The PCDH19 gene is an important gene contributing to brain function. Genetic changes (called pathogenic variants or mutations) in the PCDH19 gene cause disease. This predominantly occurs in girls and the characteristic feature of this disease is seizures occurring in clusters, hence the name PCDH19 Clustering Epilepsy (CE). Some girls (20%) with a PCDH19 pathogenic variant have no clinical features. Affected females with pathogenic variants vary in the severity of their illness, ranging from mild epilepsy, to mild epilepsy with learning difficulties to a severe treatment-resistant epilepsy accompanied by intellectual disability and mental health disorders, such as autism spectrum disorder and behavioural problems. How much this condition affects an individual varies significantly, even amongst individuals in the same family with the same pathogenic variant.

The first symptoms are usually epileptic seizures that often begin in the first year of life, but may begin up to 3 years of age. The seizures come in clusters, that is, many seizures occur over several days followed by periods of time (up to months) without seizures.
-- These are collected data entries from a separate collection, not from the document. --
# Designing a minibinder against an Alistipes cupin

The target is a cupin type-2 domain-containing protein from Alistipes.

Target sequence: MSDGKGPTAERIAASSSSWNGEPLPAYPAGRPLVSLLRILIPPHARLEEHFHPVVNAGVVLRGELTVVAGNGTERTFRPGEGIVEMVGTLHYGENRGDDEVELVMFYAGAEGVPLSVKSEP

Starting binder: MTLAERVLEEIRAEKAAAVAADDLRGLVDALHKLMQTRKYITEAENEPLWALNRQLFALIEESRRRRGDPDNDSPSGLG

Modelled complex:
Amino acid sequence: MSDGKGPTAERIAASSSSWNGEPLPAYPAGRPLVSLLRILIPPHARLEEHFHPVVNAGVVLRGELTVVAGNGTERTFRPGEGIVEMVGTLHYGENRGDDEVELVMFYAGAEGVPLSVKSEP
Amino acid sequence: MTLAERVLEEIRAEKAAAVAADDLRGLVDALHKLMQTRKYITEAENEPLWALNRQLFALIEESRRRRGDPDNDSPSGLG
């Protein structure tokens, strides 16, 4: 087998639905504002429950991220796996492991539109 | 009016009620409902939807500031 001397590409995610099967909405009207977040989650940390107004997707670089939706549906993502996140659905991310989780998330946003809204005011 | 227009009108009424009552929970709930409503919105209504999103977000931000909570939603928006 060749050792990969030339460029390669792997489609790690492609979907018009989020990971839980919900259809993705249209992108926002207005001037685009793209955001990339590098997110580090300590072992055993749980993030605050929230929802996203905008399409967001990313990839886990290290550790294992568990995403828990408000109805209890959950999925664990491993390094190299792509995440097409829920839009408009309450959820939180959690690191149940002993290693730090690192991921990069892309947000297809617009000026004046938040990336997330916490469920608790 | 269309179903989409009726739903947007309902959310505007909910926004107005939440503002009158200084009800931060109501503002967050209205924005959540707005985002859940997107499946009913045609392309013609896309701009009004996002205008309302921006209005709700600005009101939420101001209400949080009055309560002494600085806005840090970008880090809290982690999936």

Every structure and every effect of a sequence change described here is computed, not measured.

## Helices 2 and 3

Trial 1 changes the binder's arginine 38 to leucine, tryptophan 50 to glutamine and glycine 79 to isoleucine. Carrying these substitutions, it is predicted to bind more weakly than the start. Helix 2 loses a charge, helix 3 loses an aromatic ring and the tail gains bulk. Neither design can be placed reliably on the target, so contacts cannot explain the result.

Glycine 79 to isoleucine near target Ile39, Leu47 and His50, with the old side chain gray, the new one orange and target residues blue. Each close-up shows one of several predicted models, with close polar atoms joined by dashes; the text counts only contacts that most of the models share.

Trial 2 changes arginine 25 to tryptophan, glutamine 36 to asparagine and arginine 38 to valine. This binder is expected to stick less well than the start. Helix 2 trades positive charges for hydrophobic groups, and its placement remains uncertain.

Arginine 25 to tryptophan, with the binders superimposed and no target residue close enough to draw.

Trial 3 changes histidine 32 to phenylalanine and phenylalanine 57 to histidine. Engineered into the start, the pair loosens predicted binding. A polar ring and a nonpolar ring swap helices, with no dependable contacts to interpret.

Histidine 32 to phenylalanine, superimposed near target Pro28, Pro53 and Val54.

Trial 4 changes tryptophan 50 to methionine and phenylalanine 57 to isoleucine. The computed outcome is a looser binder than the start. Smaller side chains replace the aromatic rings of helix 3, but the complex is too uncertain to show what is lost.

Girls may have slow development and behavioural problems, and sometimes lose their skills. The more severely affected will develop an intellectual disability, ranging from mild to profound. Individuals with CE are otherwise healthy, with normal functioning of the rest of their bodies.

The PCDH19 gene lies on the X-chromosome, which is one of the sex chromosomes. Males have a single X-chromosome and a Y chromosome, while females have two X chromosomes. CE can be passed down (inherited) within a family or found in an individual with no family history of the disorder. Females with a pathogenic variant have a high likelihood of being affected, but males with the pathogenic variant typically do not have seizures and have normal intelligence.

Only a small number of males have been reported who are affected by PCDH19 pathogenic variants. This is due to a situation called ‘somatic mosaicism’, where the affected males have a mixture of normal and abnormal copies of the PCDH19 gene in their brains.

Pathogenic variants in PCDH19 are a common genetic cause of epilepsy. As the gene was only identified in 2008, we are rapidly learning about this condition as more people are being diagnosed. 

It is crucial that we capture as many individuals as possible with PCDH19 pathogenic variants (including those not reported in the medical literature). This includes females as well as males, so we can build a more comprehensive understanding of this condition.